Over the three years I’ve been mentoring for Aspire, I’ve gotten to know the other mentors, and we’ve gotten comfortable with each other. We can have intellectual differences and discuss them openly, which ultimately benefits the founders. Founders are looking for one answer, the correct answer, but when mentors disagree, each founder has to form their own opinion, and that grows their leadership skills. For each cohort, we build trust within the group, and this sense of intimacy is one of the program’s greatest strengths.
The culture of Aspire fosters this dynamic. Among the mentors, there is enormous respect for one another. Everyone is leaning in, everyone is invested. This motivates each of us to bring our best selves to every session. It’s deeply inspiring.
Why are angel investors so important to an entrepreneurial ecosystem?
Angel investors play a crucial role in an entrepreneurial ecosystem. They help to bridge the funding gap that so many startups—especially climatetech startups and medtech startups—face. These founders may have amazing ideas and incredibly useful innovations that have the potential to improve patient outcomes, lower the cost of quality healthcare, or create positive environmental impact, but they need a bridge of funding to get to a point where bigger private investors take an interest.
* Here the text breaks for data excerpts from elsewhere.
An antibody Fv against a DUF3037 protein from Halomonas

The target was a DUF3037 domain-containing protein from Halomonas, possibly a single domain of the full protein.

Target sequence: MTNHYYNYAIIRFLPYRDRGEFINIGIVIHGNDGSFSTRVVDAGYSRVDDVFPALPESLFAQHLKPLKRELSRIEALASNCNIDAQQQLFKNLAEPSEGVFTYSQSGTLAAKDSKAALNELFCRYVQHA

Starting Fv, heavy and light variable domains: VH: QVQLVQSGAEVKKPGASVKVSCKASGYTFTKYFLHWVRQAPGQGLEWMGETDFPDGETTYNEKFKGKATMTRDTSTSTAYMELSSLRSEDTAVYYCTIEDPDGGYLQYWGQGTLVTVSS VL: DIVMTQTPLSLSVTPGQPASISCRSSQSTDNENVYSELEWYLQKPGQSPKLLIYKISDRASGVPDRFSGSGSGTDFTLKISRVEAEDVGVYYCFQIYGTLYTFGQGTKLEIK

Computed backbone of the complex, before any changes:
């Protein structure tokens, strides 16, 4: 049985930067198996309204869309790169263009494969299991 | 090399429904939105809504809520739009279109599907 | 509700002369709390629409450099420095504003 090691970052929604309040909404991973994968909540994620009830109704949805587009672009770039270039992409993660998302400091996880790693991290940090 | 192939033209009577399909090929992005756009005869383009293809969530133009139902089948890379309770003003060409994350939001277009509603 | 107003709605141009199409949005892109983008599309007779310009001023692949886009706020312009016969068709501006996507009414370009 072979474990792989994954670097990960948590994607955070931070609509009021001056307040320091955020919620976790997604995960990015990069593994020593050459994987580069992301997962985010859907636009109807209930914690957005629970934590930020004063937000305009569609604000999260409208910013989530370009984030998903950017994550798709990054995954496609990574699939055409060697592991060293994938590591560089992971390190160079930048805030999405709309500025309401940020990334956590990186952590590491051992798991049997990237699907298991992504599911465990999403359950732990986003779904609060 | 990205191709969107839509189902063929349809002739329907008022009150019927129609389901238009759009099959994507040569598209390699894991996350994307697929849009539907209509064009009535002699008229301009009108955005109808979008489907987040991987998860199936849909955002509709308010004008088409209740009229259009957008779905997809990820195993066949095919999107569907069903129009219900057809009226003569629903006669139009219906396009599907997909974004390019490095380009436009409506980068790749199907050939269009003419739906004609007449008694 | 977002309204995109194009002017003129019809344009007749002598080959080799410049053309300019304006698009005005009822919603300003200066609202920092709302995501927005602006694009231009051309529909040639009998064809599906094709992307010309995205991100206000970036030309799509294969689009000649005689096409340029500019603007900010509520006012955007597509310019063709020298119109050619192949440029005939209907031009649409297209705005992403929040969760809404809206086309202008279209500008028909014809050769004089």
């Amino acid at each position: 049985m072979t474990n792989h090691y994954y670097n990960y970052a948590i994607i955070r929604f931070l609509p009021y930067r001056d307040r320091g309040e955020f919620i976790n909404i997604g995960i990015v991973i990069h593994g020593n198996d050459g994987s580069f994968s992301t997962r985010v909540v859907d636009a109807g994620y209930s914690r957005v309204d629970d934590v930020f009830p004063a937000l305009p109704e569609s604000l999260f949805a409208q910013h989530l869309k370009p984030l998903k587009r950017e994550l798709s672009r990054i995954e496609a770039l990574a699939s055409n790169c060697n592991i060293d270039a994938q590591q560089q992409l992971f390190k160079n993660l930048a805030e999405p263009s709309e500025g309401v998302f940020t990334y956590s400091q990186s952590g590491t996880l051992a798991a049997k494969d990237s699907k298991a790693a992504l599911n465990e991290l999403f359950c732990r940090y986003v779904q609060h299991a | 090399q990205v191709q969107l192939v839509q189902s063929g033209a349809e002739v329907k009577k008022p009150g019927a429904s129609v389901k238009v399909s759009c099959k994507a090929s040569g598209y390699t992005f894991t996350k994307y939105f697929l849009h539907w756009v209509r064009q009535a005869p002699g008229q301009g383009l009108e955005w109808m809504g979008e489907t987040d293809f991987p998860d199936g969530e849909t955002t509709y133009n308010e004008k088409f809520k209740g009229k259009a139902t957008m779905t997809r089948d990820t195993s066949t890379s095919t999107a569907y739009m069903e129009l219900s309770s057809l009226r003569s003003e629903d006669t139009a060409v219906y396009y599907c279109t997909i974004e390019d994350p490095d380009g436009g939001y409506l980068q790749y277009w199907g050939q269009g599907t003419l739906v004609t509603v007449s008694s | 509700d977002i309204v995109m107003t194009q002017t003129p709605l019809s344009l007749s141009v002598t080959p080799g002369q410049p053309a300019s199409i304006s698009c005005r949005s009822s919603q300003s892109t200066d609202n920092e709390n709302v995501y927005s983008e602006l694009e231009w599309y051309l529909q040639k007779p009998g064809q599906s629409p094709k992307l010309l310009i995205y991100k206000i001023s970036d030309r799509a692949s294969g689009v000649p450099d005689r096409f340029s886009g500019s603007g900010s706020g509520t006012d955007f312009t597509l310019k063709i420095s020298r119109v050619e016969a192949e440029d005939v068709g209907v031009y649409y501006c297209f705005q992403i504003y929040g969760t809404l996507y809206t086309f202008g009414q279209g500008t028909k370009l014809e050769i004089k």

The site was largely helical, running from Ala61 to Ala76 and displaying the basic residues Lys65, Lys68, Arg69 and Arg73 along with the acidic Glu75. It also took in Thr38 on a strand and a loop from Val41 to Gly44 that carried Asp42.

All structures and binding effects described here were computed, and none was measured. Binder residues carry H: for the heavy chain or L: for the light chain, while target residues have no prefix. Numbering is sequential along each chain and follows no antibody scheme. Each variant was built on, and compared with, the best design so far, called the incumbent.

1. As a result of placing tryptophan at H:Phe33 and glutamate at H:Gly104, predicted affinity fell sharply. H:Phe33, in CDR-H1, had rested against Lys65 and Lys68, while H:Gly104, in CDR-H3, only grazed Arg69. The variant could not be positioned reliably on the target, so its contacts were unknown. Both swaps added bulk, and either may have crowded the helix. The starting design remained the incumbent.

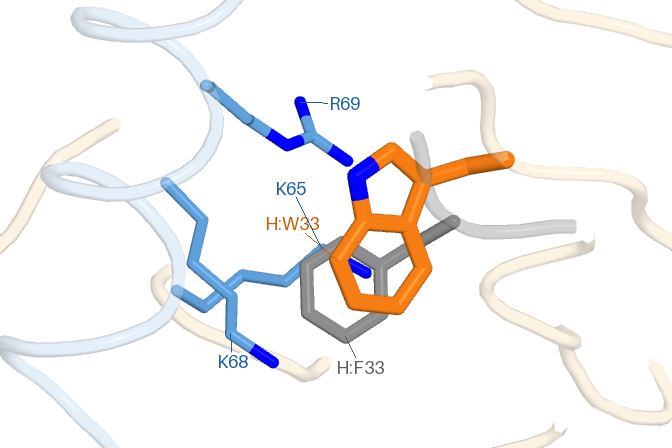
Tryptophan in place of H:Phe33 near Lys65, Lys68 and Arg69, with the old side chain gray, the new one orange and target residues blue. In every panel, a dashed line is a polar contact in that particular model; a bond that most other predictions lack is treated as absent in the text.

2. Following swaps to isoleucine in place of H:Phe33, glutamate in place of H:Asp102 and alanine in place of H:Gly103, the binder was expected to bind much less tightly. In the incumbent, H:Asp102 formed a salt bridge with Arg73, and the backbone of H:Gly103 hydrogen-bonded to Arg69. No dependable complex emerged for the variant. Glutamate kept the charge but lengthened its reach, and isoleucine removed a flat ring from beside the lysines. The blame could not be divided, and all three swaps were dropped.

Investing is another space, just like entrepreneurship, where it’s easy to feel like you don’t belong. You walk into the room, and there’s no one else who looks like you. It’s essential to bring people in, teach them the lingo, to show them that they belong. There’s a lot of talk about the “family and friends” funding round, where founders reach out to the people they know and raise tens or even hundreds of thousands of dollars. However, this option isn’t available to everyone, or even most people. Angel investors fill this gap for founders whose personal networks don’t include that kind of wealth. It’s also true that investors are more likely to invest in people who look like them, which is why we need investors who can look at women and BIPOC entrepreneurs and feel that common bond.
As an angel investor and a mentor, I get to be the “family and friends” for these founders. I get to take a bet on them early on, and in doing so, I’m helping change the face of I&E, one investment at a time. That’s the contribution I want to make to the entrepreneurial ecosystem. I want to help these founders reach their full potential. I want to bring as much value as I can.